Kiss Gabriella, Faludi Béla, Szilágyi Brigitta, Makai Alexandra, Velényi Anita, Ács Pongrác, Tardi Péter, Pallag Adrienn, Bors Viktória, Sekk Patrícia, Járomi Melinda
1 Faculty of Health Sciences, Institute of Physiotherapy and Sport Science, University of Pécs, Pécs, Hungary.
2 Neurology Clinic, University of Pécs Medical School, Pécs, Hungary.
Clin Appl Thromb Hemost. 2019 Jan-Dec;25:1076029619832111. doi: 10.1177/1076029619832111.

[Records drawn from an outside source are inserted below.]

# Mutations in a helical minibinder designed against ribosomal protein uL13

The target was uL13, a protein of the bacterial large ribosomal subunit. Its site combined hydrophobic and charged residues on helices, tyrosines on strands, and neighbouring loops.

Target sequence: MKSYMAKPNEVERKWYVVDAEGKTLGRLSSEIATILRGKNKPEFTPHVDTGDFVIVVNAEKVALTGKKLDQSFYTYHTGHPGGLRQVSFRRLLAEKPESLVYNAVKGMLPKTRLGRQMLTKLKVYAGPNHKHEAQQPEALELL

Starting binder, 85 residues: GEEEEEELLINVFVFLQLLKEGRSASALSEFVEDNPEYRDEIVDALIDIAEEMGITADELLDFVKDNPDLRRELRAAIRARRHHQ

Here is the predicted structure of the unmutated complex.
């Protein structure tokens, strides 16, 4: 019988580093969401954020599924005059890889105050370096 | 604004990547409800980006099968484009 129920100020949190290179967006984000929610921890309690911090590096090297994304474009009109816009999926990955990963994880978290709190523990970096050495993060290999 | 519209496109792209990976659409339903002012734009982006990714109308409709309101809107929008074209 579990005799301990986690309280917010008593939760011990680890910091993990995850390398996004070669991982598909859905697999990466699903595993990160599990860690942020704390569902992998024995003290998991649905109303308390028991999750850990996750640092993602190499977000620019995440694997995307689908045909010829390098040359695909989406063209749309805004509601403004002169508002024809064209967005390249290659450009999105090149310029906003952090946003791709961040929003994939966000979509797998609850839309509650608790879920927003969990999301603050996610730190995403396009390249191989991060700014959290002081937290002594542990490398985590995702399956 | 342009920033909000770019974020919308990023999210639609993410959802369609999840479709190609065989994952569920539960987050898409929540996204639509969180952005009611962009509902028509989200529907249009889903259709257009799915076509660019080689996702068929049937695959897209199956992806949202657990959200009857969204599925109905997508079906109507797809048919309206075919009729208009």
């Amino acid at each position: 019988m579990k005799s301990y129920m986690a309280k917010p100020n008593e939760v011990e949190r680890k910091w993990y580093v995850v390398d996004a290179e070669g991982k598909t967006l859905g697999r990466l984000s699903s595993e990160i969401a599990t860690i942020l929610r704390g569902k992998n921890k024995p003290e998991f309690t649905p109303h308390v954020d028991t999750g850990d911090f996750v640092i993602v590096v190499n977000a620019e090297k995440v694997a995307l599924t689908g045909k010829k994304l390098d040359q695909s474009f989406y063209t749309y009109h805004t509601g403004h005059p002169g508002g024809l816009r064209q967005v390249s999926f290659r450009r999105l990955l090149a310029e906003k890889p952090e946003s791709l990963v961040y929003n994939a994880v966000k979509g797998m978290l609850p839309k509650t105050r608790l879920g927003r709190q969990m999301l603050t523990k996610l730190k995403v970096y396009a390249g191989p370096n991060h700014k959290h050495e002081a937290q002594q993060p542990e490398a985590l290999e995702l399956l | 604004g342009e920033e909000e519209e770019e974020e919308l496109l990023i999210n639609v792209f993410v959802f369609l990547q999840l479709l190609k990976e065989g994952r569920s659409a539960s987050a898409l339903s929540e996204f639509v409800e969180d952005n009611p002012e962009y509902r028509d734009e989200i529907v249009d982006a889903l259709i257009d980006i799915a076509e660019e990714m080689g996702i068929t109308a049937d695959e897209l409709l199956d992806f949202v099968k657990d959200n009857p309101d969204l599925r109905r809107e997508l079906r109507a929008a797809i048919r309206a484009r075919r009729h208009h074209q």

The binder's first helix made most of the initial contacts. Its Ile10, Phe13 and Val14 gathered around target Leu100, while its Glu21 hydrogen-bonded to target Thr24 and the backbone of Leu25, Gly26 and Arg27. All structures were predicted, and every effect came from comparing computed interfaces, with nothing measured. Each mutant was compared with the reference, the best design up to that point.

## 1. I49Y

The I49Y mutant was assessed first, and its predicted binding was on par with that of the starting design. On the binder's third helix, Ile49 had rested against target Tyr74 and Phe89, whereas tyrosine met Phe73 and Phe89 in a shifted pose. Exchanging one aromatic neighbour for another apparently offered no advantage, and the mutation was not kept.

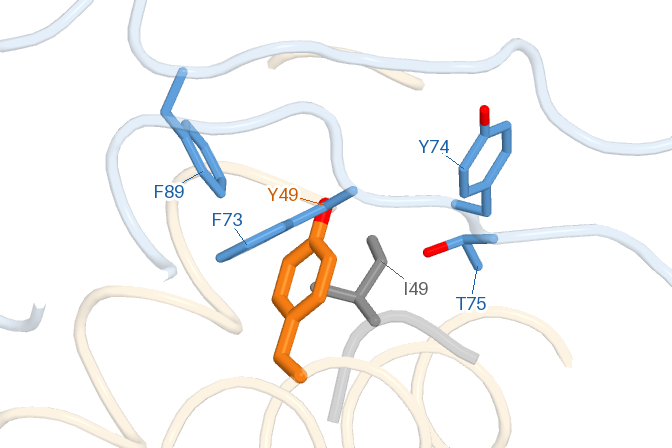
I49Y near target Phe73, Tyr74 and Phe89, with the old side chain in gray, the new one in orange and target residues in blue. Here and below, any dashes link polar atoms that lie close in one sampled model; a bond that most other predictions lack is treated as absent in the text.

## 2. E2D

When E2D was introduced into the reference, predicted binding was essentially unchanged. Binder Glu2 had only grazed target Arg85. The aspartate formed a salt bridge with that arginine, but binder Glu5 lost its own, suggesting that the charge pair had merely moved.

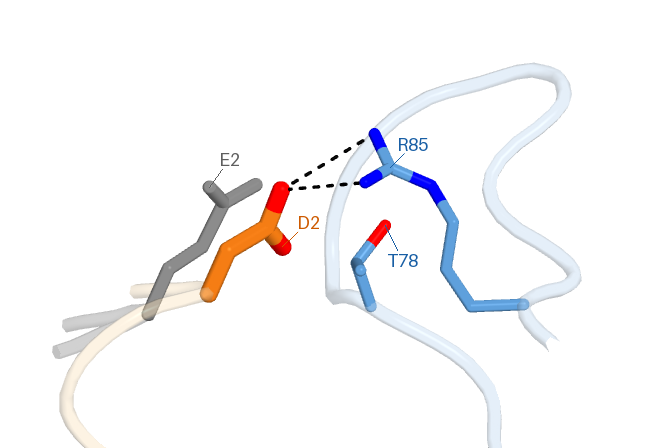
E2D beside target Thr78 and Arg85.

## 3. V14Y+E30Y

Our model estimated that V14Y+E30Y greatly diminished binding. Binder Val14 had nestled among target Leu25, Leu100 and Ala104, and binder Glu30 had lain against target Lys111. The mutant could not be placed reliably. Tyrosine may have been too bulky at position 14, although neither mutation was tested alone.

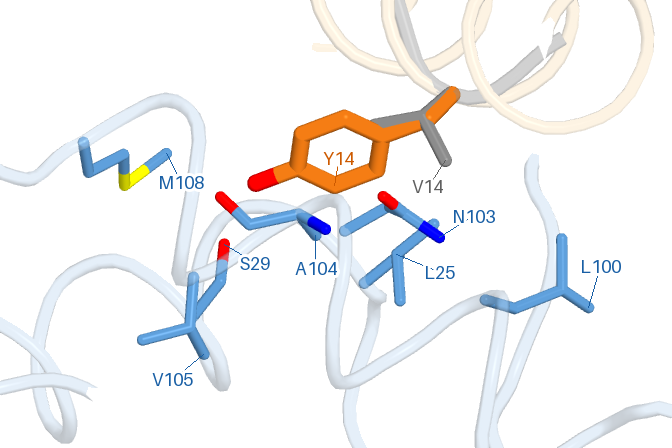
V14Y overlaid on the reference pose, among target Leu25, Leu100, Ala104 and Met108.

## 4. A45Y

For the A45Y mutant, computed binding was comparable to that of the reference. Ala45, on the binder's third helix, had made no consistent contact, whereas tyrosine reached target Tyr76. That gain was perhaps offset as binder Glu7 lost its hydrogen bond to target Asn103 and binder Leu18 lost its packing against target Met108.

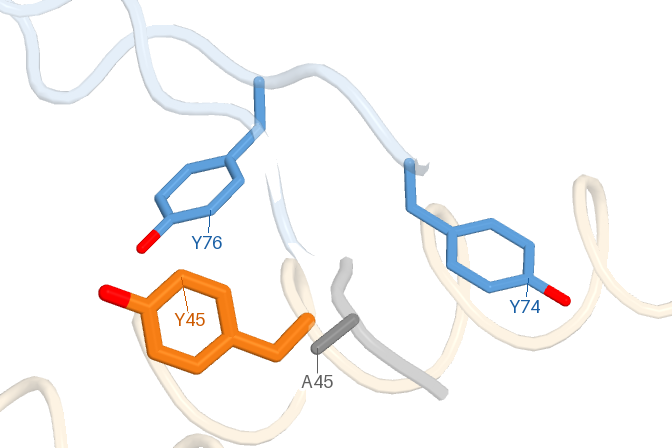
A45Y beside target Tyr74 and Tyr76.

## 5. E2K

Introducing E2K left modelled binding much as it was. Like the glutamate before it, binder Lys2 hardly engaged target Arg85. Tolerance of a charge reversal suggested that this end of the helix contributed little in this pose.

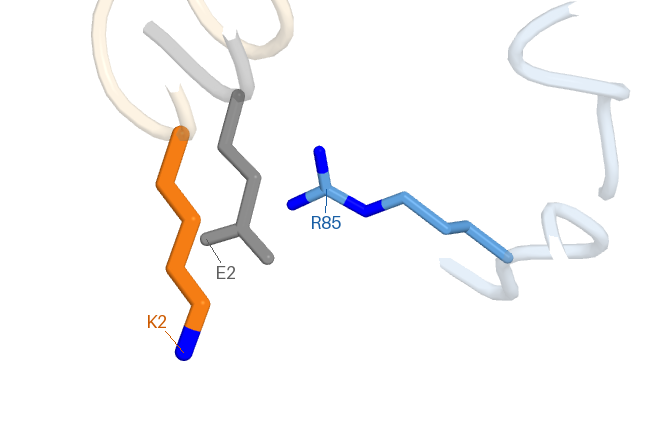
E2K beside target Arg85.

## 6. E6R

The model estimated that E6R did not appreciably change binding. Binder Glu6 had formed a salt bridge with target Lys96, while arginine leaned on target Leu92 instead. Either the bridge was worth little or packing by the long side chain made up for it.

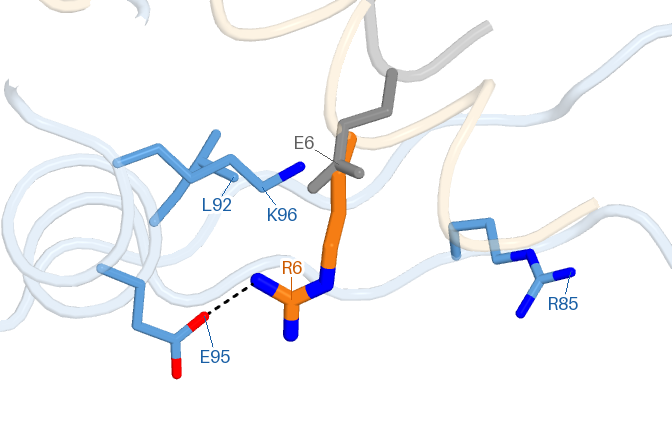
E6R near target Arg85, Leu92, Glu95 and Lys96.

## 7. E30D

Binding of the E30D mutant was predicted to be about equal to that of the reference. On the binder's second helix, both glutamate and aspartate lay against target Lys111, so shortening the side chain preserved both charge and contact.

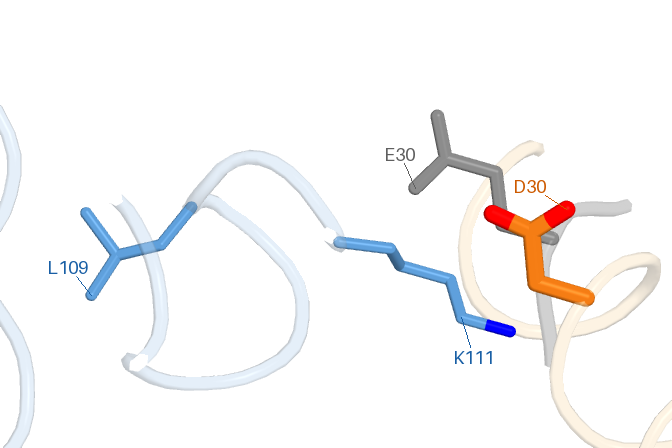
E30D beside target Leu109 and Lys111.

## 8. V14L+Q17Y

Our aim was to measure the venous blood flow velocity (VBFV) in case of hemiparetic patients, after passive and active thromboembolic methods, as well as the consensual effect in the hemiparetic limb following the active venous exercises in the healthy limb. We examined 215 patients, with the median age of 58.0 (55.0-63.0) years. The VBFV was measured with a HADECO BIDOP ES-100 V II type Doppler ultrasound device, using an 8 MHz head, on the femoral vein at the level of the hip joint. For statistical analysis, SPSS version 22 was used. After passive movement, on the hemiparetic side, compared to the value in resting state, the VBFV significantly (12.6; 11.6-13.5 cm/s; P < .001) increased. Following active venous exercises performed on the healthy side, the VBFV significantly (18.0; 15.6-19.6 cm/s; P < .001) increased compared to the value in resting state. Following the active venous exercises performed on the healthy side, the VBFV measured on the hemiparetic side (consensual effect) was significantly (15.1 [14.1-16.5] cm/s; P < .001) higher than the value on the hemiparetic side in resting state. Active and passive mechanical thromboprophylaxis methods can be effective. Movements of the healthy limb significantly increase the VBFV in the inactive limb, and patients can perform it themselves several times a day.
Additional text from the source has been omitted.